Menurut Kasandra A. Putranto, secara psikologis terdapat perbedaan yang cukup besar antara fenomena perselingkuhan antara dunia Barat dan dunia Timur. Di Barat, ketika individu mengejar kebahagiaan diri dengan berselingkuh, berarti ia sudah merenggut kebahagiaan istri, tak lagi menghargai istri dan berbuat semena-mena. "Hukum di sana (barat, Red.) sudah siap untuk berimbang dan menghargai hak masing-masing, suami dan istri. Bahkan cenderung membebani pihak suami dengan kewajiban-kewajiban pertanggungan yang cukup berat. Perselingkuhan dan perceraian nilainya sangat mahal di Barat ," ujar Kasandra.
Lain lagi dengan fenomena di Timur yang masih menganut paham patrialistik. Dunia Timur belum memiliki sistem hukum yang berpihak kepada perempuan, kondisi ekonomi yang belum sejahtera, nilai-nilai sosial budaya yang khas membuat kondisi masyarakat mudah menganggap berselingkuh itu sebagai hal yang biasa. "Enggak apa-apa, yang penting bapaknya (Si Suami, Red.) masih pulang (menafkahi, Red.) ke rumah."
Tidak Bisa Ditoleransi
Sebagian orang memang masih beranggapan selama belum berhubungan badan, perselingkuhan belum terjadi. "Perselingkuhan itu, kan, ada di dalam diri. Mulai dari masalah pikiran sampai ke hati," ucapnya. Mungkin awalnya hanya berkirim pesan singkat, tapi tak ada yang bisa menjamin hubungannya tak akan berlanjut ke tahap lain seperti berhubungan badan. "Apapun itu, namanya tetap selingkuh."

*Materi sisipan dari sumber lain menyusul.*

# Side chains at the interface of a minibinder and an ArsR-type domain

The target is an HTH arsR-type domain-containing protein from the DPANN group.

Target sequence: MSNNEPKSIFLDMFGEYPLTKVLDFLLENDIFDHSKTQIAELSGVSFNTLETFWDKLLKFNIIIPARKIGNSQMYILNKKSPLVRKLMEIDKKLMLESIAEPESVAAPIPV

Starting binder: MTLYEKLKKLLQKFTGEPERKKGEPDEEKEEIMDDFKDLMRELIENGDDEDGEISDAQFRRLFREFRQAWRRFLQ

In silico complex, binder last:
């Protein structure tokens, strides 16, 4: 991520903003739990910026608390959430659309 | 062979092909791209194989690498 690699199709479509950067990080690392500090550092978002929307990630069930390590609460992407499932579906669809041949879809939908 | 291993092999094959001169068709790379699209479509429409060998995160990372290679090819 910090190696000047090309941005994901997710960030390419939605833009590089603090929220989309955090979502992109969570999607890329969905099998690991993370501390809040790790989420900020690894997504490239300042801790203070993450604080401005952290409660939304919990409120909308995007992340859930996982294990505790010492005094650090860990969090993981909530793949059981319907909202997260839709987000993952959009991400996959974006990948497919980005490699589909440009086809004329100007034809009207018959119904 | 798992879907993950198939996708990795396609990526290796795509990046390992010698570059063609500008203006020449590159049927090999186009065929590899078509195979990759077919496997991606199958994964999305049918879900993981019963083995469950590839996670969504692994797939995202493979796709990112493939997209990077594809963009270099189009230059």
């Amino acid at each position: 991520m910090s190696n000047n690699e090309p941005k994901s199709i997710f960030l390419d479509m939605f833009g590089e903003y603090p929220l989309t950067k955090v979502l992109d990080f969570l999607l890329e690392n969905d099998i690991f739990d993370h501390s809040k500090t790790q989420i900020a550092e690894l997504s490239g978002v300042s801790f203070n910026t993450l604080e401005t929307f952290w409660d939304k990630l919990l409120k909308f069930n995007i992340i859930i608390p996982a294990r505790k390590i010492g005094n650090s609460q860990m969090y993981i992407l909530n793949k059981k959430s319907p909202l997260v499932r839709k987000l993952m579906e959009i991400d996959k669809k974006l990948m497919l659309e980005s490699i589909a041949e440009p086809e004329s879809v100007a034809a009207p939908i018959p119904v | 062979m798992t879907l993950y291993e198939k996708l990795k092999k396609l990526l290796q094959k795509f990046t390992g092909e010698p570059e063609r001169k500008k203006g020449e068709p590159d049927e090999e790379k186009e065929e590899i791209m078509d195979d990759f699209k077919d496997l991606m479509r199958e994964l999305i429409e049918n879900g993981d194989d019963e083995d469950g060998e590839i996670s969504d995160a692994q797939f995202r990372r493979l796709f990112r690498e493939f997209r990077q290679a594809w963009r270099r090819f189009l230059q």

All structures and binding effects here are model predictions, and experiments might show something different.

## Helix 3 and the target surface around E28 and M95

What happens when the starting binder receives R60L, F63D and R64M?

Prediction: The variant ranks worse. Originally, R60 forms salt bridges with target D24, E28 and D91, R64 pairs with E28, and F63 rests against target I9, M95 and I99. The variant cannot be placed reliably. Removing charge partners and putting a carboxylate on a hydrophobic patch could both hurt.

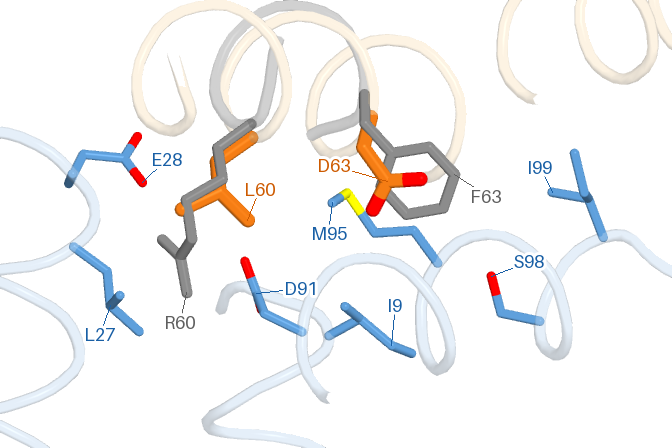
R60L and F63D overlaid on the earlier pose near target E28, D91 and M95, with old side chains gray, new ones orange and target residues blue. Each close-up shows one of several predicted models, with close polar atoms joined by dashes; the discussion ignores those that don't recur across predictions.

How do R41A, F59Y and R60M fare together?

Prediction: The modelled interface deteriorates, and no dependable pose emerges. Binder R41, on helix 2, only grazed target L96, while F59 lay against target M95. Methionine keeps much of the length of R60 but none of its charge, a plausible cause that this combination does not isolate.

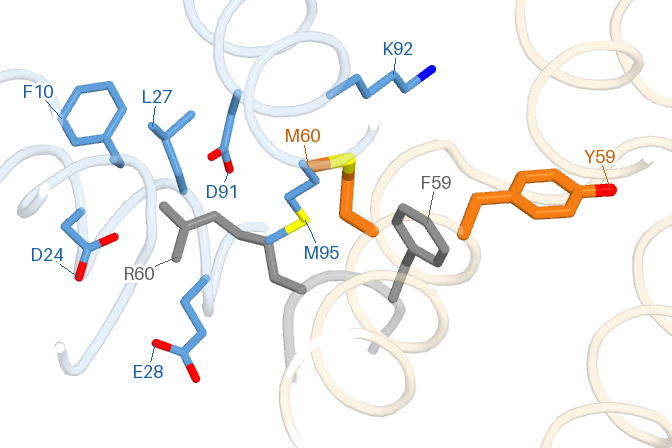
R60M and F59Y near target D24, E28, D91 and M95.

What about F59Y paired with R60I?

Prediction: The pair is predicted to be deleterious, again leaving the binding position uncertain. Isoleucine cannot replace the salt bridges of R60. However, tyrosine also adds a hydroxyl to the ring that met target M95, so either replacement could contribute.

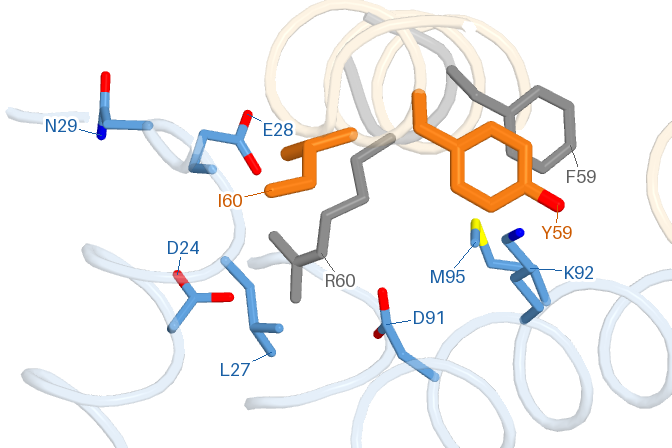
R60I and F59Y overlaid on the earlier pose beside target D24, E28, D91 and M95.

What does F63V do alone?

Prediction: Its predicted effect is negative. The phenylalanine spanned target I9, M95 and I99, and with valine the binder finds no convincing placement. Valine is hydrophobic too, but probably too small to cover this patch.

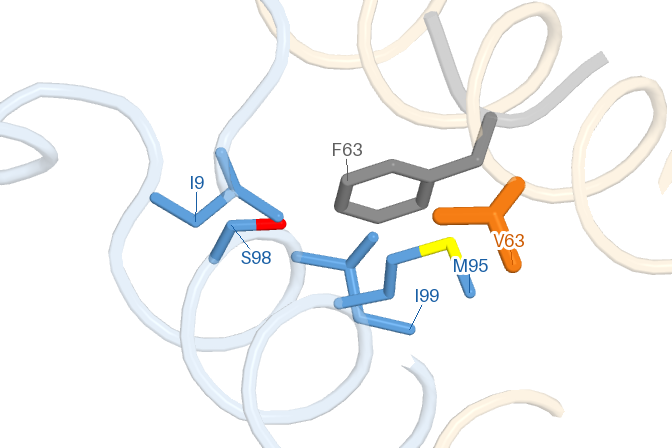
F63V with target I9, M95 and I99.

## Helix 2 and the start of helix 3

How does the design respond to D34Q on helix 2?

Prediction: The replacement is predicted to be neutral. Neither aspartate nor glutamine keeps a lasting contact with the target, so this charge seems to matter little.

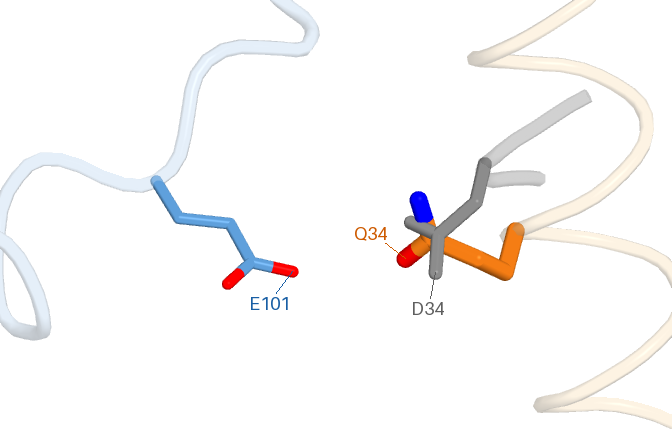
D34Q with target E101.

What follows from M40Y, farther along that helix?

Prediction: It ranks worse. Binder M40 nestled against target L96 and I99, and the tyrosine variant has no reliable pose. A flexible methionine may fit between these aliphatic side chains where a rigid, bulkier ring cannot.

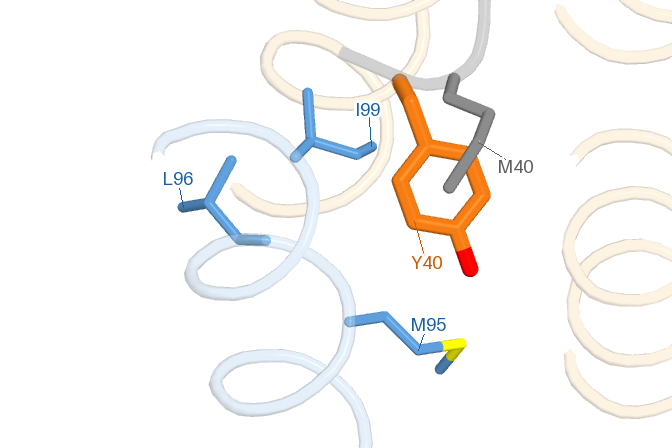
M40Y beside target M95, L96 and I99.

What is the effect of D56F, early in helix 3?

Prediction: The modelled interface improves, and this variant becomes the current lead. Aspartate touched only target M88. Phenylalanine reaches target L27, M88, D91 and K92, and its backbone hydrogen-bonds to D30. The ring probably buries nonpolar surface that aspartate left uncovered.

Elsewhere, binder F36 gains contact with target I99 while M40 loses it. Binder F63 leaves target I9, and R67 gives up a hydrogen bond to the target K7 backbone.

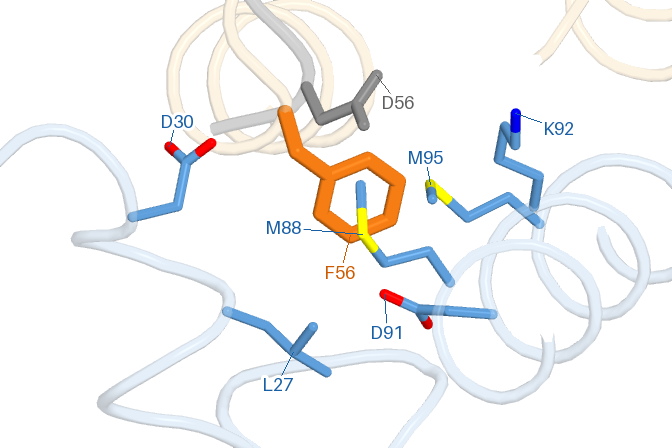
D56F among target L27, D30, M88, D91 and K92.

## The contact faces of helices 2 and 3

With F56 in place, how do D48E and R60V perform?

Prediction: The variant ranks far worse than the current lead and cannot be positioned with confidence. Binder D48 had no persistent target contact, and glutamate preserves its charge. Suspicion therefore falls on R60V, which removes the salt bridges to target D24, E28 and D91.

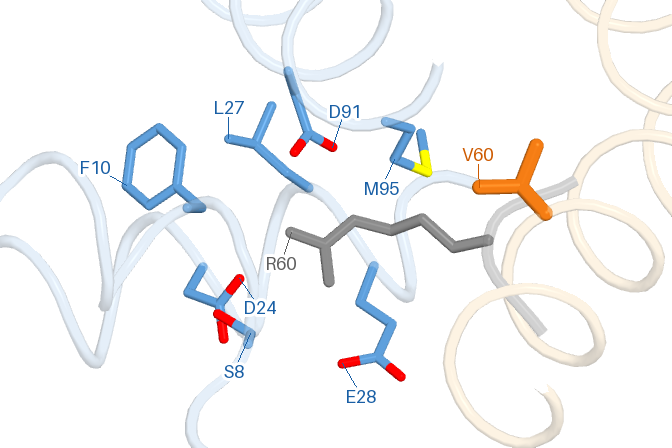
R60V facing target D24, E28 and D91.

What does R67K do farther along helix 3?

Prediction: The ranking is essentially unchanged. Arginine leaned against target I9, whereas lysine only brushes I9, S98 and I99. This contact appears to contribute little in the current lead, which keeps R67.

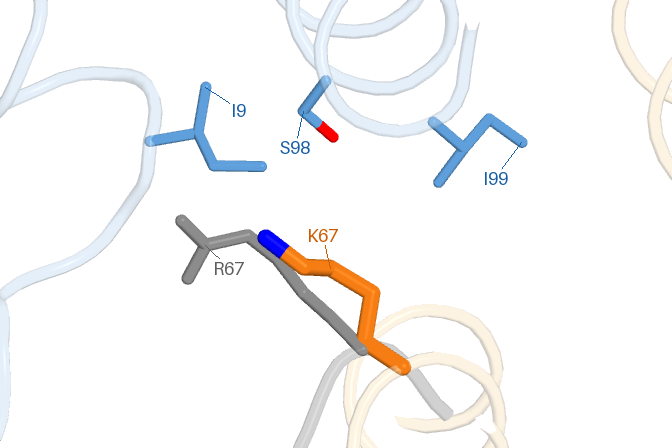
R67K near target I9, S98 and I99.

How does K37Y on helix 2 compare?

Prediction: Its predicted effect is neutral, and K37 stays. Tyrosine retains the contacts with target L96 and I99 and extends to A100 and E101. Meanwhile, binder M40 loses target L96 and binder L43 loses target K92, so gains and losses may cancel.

Masalahnya adalah seberapa serius dia menjalankannya. Misalnya, sesampainya di rumah, pesan pendek yang dikirim dari pagi hingga malam langsung dihapus. Tujuannya supaya tidak ketahuan istri. "Itu, kan, tandanya hatinya sudah bercabang," ucapnya. Artinya, kita tidak bisa menentukan standar normal perselingkuhan dan memberlakukannya pada semua orang. Standar seharusnya disesuaikan dengan standar pemikiran pasangan. Misalnya, tidak menjadi masalah kalau istri tidak keberatan suami senang cipika-cipiki. Jika sebaliknya, suami harus menggunakan standar istri.
Banyak Pertimbangan
Anak menjadi alasan pertama mengapa perempuan Indonesia ragu berpisah padahal suaminya sudah berselingkuh. Apalagi penelitian membuktikan, kebanyakan anak-anak yang berasal dari keluarga yang terpecah tidak bisa menerima perceraian orangtuanya. Meski tampak baik-baik saja, tanpa disadari, mereka sebenarnya tidak mampu menahan tekanan yang muncul.

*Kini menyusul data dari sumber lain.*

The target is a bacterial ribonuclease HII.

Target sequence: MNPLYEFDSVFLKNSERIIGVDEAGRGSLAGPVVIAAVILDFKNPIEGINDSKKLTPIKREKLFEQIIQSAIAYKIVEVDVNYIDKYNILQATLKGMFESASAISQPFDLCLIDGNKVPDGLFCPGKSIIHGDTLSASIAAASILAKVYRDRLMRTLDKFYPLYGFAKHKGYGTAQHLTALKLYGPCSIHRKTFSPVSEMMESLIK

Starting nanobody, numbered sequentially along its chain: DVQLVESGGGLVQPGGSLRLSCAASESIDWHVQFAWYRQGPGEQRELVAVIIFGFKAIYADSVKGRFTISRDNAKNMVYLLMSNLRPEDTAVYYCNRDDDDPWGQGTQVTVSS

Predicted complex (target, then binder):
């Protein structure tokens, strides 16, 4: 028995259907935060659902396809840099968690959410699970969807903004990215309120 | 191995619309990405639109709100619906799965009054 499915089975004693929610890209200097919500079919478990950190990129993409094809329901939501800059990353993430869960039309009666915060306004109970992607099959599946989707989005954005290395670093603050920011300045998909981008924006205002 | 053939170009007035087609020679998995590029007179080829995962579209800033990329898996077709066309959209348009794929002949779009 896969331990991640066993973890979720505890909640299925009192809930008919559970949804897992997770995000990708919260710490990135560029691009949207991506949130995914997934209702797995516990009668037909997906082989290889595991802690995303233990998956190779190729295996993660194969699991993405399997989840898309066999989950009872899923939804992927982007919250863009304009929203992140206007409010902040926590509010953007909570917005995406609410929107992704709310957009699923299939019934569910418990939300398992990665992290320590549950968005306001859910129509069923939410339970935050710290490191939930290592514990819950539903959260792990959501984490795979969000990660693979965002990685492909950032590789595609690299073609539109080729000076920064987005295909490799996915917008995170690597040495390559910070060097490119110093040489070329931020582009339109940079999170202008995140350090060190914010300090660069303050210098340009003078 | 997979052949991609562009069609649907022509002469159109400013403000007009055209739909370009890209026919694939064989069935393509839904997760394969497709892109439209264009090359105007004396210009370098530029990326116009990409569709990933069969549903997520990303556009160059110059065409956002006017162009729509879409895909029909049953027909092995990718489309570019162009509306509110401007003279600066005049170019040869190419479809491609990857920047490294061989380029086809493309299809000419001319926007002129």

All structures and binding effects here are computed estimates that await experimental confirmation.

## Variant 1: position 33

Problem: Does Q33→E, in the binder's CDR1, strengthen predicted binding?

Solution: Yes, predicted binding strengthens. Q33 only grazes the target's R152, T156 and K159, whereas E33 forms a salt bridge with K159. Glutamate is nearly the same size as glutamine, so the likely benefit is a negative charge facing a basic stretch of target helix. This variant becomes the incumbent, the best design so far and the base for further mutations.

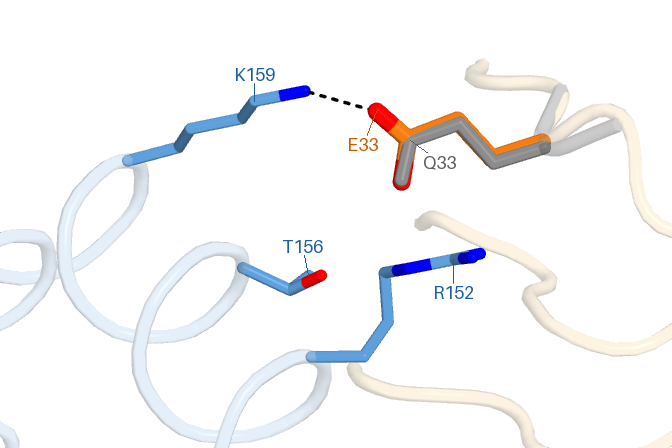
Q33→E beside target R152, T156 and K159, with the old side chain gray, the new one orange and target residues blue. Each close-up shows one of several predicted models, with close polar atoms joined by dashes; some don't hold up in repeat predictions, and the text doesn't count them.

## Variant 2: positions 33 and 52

Meski Kasandra menolak menyeragamkan anak korban perselingkuhan dan perceraian, namun anak-anak korban perselingkuhan dan perceraian memiliki potensi risiko yang lebih besar untuk tumbuh tidak sehat.
Masalah ini pun ternyata bisa "sampai" ke masalah hati dan mengganggu jiwa. "Mereka sering bermasalah dengan suami karena ayah atau ibunya dulu berselingkuh. Tidak percaya diri, sensitif, tegang, tidak percaya pada pasangannya, terganggu cara berpikirnya, punya pandangan skeptis terhadap perkawinan," ucapnya. Oleh karena itu, ibu harus berhati-hati ketika berbicara soal ayah dengan anaknya. Terutama soal perselingkuhan ayahnya, agar anak juga mau menerima ayahnya kembali.
Kedua, masalah finansial. Meski wanita bekerja lebih siap berceraitapi tuntutan biaya hidup yang semakin tinggi membuat mereka membatalkan niat berpisah. Ketiga, masalah usia. Apalagi jika Sang Istri sudah tak muda. Keempat, masalah sosial, sebab tidak semua wanita siap menyandang predikat janda.